Givens offers quite a bit of helpful advice but contrary to the titles of his books, his ideas can be extremely risky. For example, some of his suggestions about insurance, especially dropping uninsured motorist coverage from one's automobile insurance, may leave people underinsured and vulnerable in case of an accident unless they are very careful about reading their policies and asking hard questions. On the other hand, some people are arguably over-insured, which is why Givens makes these recommendations. These people could certainly benefit from reading their policies carefully and asking the insurance agent some hard questions, but wholesale advice to drop coverage is risky.

He also makes aggressive interpretations of tax law, interpretations which might get one in trouble with the IRS. Not that the IRS is perfect, but not all people may be comfortable with Givens' interpretations.

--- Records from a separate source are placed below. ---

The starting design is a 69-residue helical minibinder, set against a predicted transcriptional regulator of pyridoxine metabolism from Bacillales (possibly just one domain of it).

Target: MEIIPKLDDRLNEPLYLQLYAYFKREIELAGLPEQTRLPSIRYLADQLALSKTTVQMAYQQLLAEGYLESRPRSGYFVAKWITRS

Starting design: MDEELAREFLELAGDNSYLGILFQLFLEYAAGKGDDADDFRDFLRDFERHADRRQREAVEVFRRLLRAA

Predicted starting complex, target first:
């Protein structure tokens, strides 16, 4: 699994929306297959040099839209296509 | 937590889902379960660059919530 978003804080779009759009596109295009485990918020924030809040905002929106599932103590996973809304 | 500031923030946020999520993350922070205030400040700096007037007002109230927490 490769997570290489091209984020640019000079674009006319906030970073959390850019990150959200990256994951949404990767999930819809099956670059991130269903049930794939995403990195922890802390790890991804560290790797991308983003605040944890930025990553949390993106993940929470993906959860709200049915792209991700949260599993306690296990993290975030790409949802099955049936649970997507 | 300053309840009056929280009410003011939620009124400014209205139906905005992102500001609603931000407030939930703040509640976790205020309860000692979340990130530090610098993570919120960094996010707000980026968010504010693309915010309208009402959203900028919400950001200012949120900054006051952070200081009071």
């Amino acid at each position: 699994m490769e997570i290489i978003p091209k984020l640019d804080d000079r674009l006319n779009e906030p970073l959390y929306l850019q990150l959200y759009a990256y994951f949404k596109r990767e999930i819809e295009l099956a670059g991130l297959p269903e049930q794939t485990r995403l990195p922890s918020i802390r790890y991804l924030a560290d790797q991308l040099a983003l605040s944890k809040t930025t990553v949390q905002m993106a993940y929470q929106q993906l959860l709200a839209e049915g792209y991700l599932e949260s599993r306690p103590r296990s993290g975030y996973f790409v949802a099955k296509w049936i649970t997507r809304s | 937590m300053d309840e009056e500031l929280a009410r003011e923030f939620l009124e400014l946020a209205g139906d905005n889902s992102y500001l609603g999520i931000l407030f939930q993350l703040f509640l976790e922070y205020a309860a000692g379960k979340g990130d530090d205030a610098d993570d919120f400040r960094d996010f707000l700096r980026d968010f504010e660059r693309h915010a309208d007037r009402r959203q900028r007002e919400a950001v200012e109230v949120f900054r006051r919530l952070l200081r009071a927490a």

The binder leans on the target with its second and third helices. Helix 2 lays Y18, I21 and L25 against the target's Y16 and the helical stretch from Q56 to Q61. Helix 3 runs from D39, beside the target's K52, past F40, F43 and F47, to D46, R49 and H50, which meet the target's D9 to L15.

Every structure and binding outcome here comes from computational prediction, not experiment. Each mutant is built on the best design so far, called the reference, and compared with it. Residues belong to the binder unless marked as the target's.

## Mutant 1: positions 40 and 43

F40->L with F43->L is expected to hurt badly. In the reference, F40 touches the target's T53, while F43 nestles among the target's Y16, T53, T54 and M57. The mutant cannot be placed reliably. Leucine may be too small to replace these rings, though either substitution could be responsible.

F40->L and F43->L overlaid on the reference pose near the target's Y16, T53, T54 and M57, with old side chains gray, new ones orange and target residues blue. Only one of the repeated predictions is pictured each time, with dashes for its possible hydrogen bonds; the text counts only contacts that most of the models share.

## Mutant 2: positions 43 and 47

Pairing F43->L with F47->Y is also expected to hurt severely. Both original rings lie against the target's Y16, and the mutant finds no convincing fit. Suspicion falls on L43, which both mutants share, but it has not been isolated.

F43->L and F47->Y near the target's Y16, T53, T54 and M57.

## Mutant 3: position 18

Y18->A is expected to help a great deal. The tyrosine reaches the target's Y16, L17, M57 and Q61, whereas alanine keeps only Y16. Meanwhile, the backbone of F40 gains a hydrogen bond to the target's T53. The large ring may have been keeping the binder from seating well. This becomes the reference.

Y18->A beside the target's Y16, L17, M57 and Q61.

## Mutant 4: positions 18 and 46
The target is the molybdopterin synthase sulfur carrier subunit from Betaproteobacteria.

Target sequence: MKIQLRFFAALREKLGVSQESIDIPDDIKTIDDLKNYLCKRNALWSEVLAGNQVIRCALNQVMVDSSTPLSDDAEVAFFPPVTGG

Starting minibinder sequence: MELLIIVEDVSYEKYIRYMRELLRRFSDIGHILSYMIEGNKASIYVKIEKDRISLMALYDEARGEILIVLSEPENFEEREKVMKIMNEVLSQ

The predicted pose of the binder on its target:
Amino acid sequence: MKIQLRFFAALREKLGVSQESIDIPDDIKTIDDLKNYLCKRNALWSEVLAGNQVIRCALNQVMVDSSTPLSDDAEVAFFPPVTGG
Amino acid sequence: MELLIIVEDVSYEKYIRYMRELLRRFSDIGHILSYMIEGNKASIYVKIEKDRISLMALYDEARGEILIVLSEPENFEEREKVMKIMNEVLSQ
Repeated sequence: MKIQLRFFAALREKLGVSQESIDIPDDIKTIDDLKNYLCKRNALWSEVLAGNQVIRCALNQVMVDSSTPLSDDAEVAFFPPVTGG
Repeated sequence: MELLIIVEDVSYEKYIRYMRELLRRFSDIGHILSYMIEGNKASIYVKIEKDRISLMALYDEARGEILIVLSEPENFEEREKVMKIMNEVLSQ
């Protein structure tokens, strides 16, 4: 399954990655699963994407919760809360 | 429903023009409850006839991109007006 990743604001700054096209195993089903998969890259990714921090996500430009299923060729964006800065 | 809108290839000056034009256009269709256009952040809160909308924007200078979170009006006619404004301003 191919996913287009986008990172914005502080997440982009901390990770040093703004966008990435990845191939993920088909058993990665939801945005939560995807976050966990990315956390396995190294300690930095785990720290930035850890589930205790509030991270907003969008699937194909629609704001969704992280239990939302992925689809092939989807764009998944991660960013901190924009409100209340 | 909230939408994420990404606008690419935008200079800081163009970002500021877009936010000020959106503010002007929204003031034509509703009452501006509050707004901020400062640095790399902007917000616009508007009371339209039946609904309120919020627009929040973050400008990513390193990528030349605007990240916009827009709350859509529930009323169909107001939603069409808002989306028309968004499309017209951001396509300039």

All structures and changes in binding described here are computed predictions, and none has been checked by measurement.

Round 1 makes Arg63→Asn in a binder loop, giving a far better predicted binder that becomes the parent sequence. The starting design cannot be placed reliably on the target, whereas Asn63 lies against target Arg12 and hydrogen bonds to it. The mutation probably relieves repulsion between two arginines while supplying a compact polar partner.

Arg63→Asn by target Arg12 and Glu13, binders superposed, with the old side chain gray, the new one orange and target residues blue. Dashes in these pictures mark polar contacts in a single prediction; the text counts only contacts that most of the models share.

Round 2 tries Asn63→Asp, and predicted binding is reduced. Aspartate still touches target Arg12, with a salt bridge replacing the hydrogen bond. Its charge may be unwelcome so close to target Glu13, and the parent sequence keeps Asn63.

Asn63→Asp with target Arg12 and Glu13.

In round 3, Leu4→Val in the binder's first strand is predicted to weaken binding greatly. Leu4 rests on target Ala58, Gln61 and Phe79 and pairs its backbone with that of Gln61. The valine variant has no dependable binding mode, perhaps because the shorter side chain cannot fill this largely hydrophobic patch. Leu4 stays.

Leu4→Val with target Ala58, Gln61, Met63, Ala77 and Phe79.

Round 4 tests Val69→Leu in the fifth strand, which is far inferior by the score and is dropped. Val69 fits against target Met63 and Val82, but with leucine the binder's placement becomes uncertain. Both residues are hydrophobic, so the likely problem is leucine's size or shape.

The Givens organization has lost several court cases. For example, in December 1993, the Attorney General of Florida issued a complaint against Charles J. Givens alleging that certain of his practices violated Florida's Deceptive and Unfair Trade Practices Act. Among the claims challenged by the Florida AG was that Givens misrepresented that his programs provided purchasers with successful and legal financial strategies that would enable them to make money. The case was resolved in 1995 when Givens agreed to pay $377,000 to cover refunds and the cost of the Florida investigation. Givens also agreed to stop making certain claims about the value of his teachings and to make full refunds to anyone who requests them within three days of receiving his materials. In 1996, the Givens organization lost a class-action case in California in which the Givens Organization was ordered to pay over $14 million to the members of the class.

Prospective followers of Givens must, absolutely must, read about successful lawsuits against Givens as well as his criminal convictions and other disclosures about him and his organization. See below for exact references.

In conclusion: his advice is simply not appropriate for everyone.


  1. Smart Money, August 1993.
  2. The Wall Street Journal, ``Pitching Dreams,'' 08/05/91, Page A1.
  3. The Wall Street Journal, ``Enterprise: Proliferating Get-Rich Shows Scrutinized,'' 04/19/90, Page B1.
  4. The Wall Street Journal, ``Double or Nothing,'' 02/15/90, Page A12.
  5. Superior Court of the State of California, County of San Diego, Case No. 667169: Cella Gutierrez, et al. vs. Charles J. Givens Organization Inc., et al., Trial date 04/12/96.
  6. The IAS Financial Education organization (successor to the Charles J. Givens Organization).
  7. KYC News, short for 'Know Your Customer', publishes investigative information on financial crime in its newsletters and web site. They make available a facts and findings document from the clerk of the U.S. Bankruptcy Court in Orlando, Florida about Givens and others, dated April 2003.